EXCERPTED RECORDS:
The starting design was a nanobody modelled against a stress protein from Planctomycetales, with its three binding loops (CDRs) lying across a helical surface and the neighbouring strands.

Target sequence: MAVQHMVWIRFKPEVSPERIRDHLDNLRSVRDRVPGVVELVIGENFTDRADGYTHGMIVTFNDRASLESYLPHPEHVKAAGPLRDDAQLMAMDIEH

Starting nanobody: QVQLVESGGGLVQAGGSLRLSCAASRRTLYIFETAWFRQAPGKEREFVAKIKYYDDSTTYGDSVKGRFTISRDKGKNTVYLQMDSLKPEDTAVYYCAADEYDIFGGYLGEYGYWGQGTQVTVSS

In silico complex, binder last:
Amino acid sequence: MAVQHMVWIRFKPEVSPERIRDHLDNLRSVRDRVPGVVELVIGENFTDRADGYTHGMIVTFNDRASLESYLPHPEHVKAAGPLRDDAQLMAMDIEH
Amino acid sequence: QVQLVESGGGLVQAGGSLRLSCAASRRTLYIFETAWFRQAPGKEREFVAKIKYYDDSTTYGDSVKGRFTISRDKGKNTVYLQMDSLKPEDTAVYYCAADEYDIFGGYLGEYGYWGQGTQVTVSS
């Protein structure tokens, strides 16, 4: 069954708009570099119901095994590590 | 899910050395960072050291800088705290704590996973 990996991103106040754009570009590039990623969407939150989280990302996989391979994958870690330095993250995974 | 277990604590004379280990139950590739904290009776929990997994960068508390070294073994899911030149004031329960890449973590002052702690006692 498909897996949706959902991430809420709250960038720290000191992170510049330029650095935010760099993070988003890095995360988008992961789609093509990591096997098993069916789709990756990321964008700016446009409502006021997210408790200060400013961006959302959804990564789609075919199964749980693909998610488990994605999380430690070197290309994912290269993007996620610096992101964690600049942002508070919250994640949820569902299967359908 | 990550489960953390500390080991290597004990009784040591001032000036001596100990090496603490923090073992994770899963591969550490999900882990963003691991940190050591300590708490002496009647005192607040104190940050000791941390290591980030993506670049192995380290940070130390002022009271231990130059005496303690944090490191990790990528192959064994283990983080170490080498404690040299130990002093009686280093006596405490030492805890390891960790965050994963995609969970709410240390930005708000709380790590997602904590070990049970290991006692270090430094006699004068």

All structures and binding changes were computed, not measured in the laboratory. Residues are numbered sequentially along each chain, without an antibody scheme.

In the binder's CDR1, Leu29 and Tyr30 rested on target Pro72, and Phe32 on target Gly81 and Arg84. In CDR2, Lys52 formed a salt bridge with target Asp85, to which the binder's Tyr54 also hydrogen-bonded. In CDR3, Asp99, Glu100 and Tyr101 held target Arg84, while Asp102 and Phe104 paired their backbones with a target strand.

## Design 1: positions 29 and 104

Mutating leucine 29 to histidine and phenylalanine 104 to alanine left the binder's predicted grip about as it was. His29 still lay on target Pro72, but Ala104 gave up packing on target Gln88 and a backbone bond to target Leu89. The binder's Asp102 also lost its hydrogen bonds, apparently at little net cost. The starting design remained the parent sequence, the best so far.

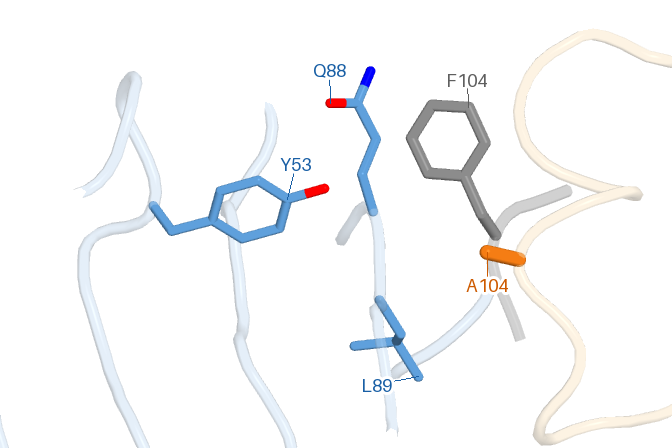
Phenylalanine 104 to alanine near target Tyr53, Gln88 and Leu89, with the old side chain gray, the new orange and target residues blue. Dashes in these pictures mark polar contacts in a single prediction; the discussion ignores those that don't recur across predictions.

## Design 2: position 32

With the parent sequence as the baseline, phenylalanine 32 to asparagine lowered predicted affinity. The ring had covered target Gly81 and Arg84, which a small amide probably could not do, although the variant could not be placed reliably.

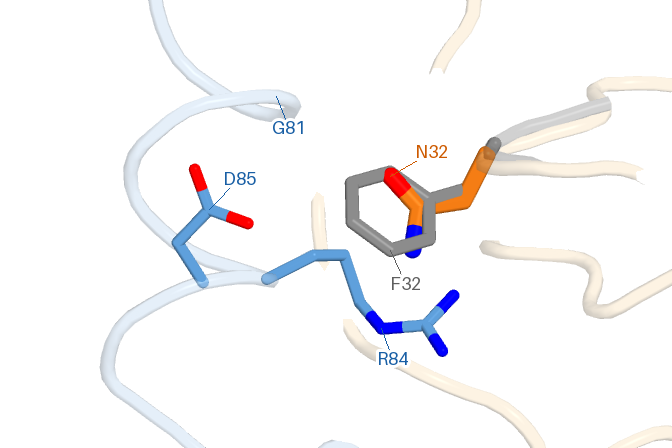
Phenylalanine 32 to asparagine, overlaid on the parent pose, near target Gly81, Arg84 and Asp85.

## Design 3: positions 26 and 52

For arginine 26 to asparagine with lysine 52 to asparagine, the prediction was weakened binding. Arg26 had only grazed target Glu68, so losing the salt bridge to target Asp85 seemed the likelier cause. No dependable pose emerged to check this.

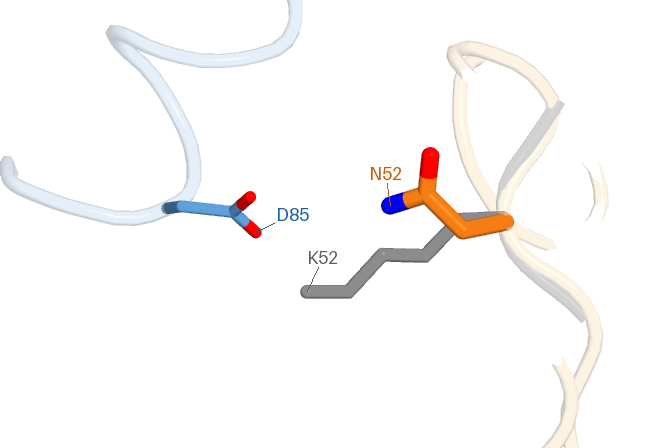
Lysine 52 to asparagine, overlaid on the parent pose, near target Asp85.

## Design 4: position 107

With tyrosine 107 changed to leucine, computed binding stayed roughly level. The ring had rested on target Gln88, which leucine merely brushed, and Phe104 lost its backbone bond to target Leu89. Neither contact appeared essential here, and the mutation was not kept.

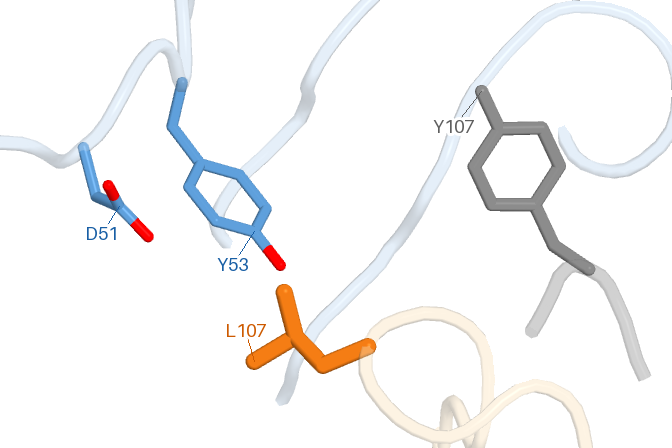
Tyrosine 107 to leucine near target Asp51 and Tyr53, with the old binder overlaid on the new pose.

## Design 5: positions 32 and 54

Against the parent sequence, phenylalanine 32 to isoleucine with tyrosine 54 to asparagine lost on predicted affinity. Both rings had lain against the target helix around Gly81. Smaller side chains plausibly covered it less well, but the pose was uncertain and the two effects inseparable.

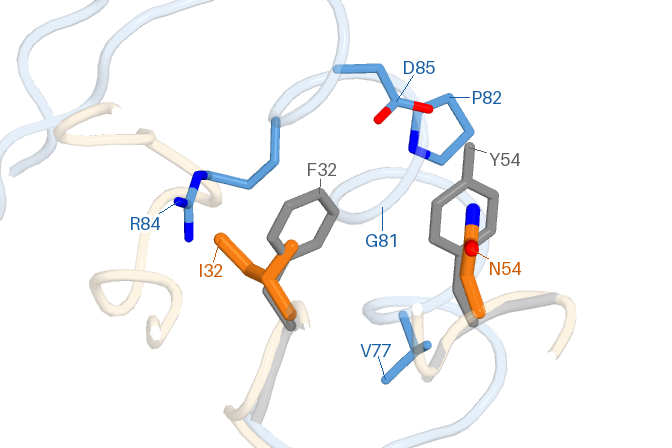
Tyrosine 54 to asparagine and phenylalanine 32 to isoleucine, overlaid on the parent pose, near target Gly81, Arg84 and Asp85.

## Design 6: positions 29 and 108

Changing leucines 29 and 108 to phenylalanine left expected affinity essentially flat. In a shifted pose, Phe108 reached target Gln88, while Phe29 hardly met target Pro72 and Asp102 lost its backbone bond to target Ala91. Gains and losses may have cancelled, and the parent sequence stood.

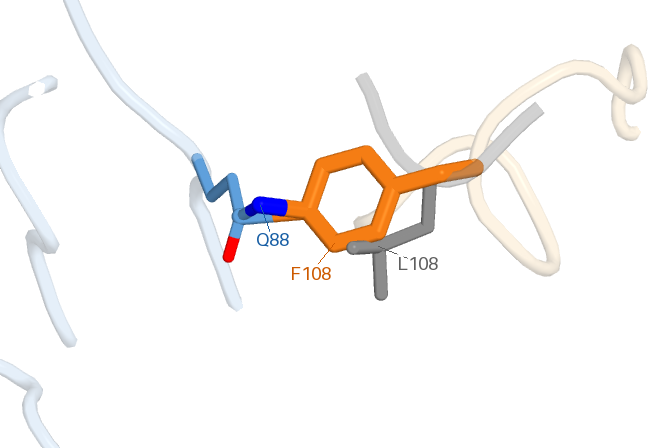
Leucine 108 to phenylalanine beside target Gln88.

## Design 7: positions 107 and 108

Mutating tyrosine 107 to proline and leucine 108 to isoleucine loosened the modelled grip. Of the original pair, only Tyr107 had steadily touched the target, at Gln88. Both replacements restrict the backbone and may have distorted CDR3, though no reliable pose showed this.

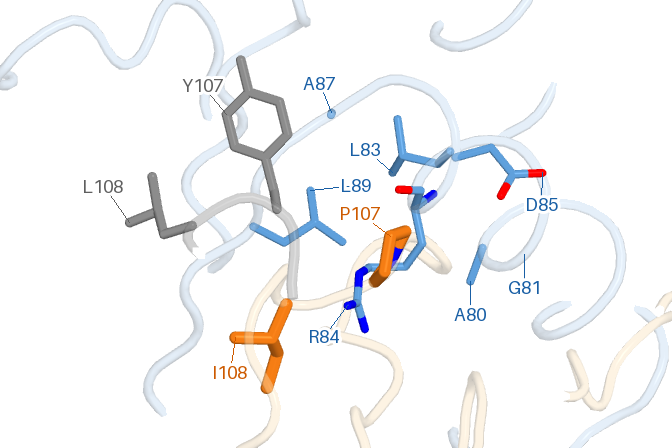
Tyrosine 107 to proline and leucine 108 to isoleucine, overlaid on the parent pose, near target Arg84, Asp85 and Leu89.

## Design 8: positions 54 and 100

WORK REQUEST:
All of the data above needs to be retyped exactly, with the pictures removed.

RESULT FOR THIS TASK:
The starting design was a nanobody modelled against a stress protein from Planctomycetales, with its three binding loops (CDRs) lying across a helical surface and the neighbouring strands.

Target sequence: MAVQHMVWIRFKPEVSPERIRDHLDNLRSVRDRVPGVVELVIGENFTDRADGYTHGMIVTFNDRASLESYLPHPEHVKAAGPLRDDAQLMAMDIEH

Starting nanobody: QVQLVESGGGLVQAGGSLRLSCAASRRTLYIFETAWFRQAPGKEREFVAKIKYYDDSTTYGDSVKGRFTISRDKGKNTVYLQMDSLKPEDTAVYYCAADEYDIFGGYLGEYGYWGQGTQVTVSS

In silico complex, binder last:
Amino acid sequence: MAVQHMVWIRFKPEVSPERIRDHLDNLRSVRDRVPGVVELVIGENFTDRADGYTHGMIVTFNDRASLESYLPHPEHVKAAGPLRDDAQLMAMDIEH
Amino acid sequence: QVQLVESGGGLVQAGGSLRLSCAASRRTLYIFETAWFRQAPGKEREFVAKIKYYDDSTTYGDSVKGRFTISRDKGKNTVYLQMDSLKPEDTAVYYCAADEYDIFGGYLGEYGYWGQGTQVTVSS
């Protein structure tokens, strides 16, 4: 069954708009570099119901095994590590 | 899910050395960072050291800088705290704590996973 990996991103106040754009570009590039990623969407939150989280990302996989391979994958870690330095993250995974 | 277990604590004379280990139950590739904290009776929990997994960068508390070294073994899911030149004031329960890449973590002052702690006692 498909897996949706959902991430809420709250960038720290000191992170510049330029650095935010760099993070988003890095995360988008992961789609093509990591096997098993069916789709990756990321964008700016446009409502006021997210408790200060400013961006959302959804990564789609075919199964749980693909998610488990994605999380430690070197290309994912290269993007996620610096992101964690600049942002508070919250994640949820569902299967359908 | 990550489960953390500390080991290597004990009784040591001032000036001596100990090496603490923090073992994770899963591969550490999900882990963003691991940190050591300590708490002496009647005192607040104190940050000791941390290591980030993506670049192995380290940070130390002022009271231990130059005496303690944090490191990790990528192959064994283990983080170490080498404690040299130990002093009686280093006596405490030492805890390891960790965050994963995609969970709410240390930005708000709380790590997602904590070990049970290991006692270090430094006699004068």

All structures and binding changes were computed, not measured in the laboratory. Residues are numbered sequentially along each chain, without an antibody scheme.

In the binder's CDR1, Leu29 and Tyr30 rested on target Pro72, and Phe32 on target Gly81 and Arg84. In CDR2, Lys52 formed a salt bridge with target Asp85, to which the binder's Tyr54 also hydrogen-bonded. In CDR3, Asp99, Glu100 and Tyr101 held target Arg84, while Asp102 and Phe104 paired their backbones with a target strand.

## Design 1: positions 29 and 104

Mutating leucine 29 to histidine and phenylalanine 104 to alanine left the binder's predicted grip about as it was. His29 still lay on target Pro72, but Ala104 gave up packing on target Gln88 and a backbone bond to target Leu89. The binder's Asp102 also lost its hydrogen bonds, apparently at little net cost. The starting design remained the parent sequence, the best so far.

Phenylalanine 104 to alanine near target Tyr53, Gln88 and Leu89, with the old side chain gray, the new orange and target residues blue. Dashes in these pictures mark polar contacts in a single prediction; the discussion ignores those that don't recur across predictions.

## Design 2: position 32

With the parent sequence as the baseline, phenylalanine 32 to asparagine lowered predicted affinity. The ring had covered target Gly81 and Arg84, which a small amide probably could not do, although the variant could not be placed reliably.

Phenylalanine 32 to asparagine, overlaid on the parent pose, near target Gly81, Arg84 and Asp85.

## Design 3: positions 26 and 52

For arginine 26 to asparagine with lysine 52 to asparagine, the prediction was weakened binding. Arg26 had only grazed target Glu68, so losing the salt bridge to target Asp85 seemed the likelier cause. No dependable pose emerged to check this.

Lysine 52 to asparagine, overlaid on the parent pose, near target Asp85.

## Design 4: position 107

With tyrosine 107 changed to leucine, computed binding stayed roughly level. The ring had rested on target Gln88, which leucine merely brushed, and Phe104 lost its backbone bond to target Leu89. Neither contact appeared essential here, and the mutation was not kept.

Tyrosine 107 to leucine near target Asp51 and Tyr53, with the old binder overlaid on the new pose.

## Design 5: positions 32 and 54

Against the parent sequence, phenylalanine 32 to isoleucine with tyrosine 54 to asparagine lost on predicted affinity. Both rings had lain against the target helix around Gly81. Smaller side chains plausibly covered it less well, but the pose was uncertain and the two effects inseparable.

Tyrosine 54 to asparagine and phenylalanine 32 to isoleucine, overlaid on the parent pose, near target Gly81, Arg84 and Asp85.

## Design 6: positions 29 and 108

Changing leucines 29 and 108 to phenylalanine left expected affinity essentially flat. In a shifted pose, Phe108 reached target Gln88, while Phe29 hardly met target Pro72 and Asp102 lost its backbone bond to target Ala91. Gains and losses may have cancelled, and the parent sequence stood.

Leucine 108 to phenylalanine beside target Gln88.

## Design 7: positions 107 and 108

Mutating tyrosine 107 to proline and leucine 108 to isoleucine loosened the modelled grip. Of the original pair, only Tyr107 had steadily touched the target, at Gln88. Both replacements restrict the backbone and may have distorted CDR3, though no reliable pose showed this.

Tyrosine 107 to proline and leucine 108 to isoleucine, overlaid on the parent pose, near target Arg84, Asp85 and Leu89.

## Design 8: positions 54 and 100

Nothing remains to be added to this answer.